Data to examine:
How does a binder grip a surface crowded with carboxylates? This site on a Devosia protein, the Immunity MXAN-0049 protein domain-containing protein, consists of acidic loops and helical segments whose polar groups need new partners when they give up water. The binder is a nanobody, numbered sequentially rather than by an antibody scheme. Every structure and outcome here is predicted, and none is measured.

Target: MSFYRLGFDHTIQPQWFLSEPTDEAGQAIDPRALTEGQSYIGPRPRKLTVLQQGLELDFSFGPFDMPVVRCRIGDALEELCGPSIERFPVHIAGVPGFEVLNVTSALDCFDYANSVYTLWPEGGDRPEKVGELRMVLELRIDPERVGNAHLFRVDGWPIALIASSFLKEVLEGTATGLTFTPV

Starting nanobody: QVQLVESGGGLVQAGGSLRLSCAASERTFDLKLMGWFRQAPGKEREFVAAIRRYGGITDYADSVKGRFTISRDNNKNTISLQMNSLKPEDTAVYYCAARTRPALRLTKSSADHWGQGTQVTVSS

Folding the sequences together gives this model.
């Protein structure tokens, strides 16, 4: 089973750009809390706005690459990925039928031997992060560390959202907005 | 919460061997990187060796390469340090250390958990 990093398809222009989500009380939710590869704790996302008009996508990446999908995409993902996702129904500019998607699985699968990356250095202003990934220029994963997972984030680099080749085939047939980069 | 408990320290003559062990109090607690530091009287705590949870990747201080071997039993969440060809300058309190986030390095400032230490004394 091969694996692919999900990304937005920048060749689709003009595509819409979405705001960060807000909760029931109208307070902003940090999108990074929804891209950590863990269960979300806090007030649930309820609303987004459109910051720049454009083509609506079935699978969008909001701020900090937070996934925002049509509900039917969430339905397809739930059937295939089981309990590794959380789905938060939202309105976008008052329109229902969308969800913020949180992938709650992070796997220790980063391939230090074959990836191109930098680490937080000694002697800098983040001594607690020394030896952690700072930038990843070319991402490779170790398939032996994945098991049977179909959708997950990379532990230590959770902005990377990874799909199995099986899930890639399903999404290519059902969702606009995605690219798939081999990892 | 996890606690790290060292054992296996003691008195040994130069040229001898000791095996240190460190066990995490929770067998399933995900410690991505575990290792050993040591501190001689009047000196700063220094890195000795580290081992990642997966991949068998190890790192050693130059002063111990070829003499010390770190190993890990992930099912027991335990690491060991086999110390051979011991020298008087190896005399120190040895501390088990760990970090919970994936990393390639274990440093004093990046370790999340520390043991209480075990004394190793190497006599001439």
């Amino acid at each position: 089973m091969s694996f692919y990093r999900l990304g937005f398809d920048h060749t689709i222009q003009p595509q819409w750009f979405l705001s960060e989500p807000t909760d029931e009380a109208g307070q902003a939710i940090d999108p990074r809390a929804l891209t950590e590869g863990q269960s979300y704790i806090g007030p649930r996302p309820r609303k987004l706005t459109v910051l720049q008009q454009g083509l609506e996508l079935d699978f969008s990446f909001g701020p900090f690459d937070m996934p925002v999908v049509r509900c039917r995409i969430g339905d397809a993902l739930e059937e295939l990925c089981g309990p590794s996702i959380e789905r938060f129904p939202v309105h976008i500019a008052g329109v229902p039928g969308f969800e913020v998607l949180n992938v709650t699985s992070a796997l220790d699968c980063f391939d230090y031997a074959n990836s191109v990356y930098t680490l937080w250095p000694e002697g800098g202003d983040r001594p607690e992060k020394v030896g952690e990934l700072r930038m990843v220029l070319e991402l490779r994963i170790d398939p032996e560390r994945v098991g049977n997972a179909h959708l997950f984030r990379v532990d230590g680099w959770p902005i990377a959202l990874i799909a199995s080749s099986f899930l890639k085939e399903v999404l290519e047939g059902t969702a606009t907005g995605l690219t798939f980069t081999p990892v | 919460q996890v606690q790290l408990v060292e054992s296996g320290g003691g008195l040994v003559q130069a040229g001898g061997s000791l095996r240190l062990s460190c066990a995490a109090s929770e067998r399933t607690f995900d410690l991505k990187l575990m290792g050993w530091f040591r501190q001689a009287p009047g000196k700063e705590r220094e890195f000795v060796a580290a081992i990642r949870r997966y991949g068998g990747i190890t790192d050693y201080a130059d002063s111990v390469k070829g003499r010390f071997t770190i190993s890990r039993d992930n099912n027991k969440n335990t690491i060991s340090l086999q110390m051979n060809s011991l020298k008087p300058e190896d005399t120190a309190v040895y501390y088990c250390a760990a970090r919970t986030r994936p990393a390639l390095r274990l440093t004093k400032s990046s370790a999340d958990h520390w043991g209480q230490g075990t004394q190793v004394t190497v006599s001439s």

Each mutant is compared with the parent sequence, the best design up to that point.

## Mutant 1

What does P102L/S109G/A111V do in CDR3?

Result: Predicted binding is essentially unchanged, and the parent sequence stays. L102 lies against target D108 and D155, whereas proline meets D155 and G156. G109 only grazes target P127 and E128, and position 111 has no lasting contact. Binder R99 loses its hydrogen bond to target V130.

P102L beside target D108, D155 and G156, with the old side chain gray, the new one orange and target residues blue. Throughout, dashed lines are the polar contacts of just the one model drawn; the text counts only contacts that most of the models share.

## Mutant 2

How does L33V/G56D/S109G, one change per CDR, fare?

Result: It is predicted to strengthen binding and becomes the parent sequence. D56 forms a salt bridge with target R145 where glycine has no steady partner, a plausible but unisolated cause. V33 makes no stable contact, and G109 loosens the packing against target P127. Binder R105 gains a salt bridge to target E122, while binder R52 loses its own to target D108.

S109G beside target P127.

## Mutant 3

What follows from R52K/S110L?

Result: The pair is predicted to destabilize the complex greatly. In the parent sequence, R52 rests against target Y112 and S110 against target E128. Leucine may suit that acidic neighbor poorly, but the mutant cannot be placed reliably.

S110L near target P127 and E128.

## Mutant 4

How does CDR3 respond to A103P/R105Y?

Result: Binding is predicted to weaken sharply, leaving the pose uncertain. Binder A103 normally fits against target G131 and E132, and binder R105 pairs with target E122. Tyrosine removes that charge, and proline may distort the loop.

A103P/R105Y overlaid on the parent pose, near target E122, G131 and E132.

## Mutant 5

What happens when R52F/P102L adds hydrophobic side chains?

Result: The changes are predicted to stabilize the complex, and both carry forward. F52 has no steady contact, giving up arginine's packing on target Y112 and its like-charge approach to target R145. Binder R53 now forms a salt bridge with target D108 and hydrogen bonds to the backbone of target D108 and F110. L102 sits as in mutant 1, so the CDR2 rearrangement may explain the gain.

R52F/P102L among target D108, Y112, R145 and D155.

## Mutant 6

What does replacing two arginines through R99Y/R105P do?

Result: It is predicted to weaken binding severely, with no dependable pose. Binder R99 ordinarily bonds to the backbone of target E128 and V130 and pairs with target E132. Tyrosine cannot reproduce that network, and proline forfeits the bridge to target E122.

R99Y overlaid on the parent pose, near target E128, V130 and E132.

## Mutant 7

What is needed:
Return exactly the lines from the line bearing "R99Y overlaid on" to the end of the records, inclusive of both; include no other lines.

Reply:
R99Y overlaid on the parent pose, near target E128, V130 and E132.

## Mutant 7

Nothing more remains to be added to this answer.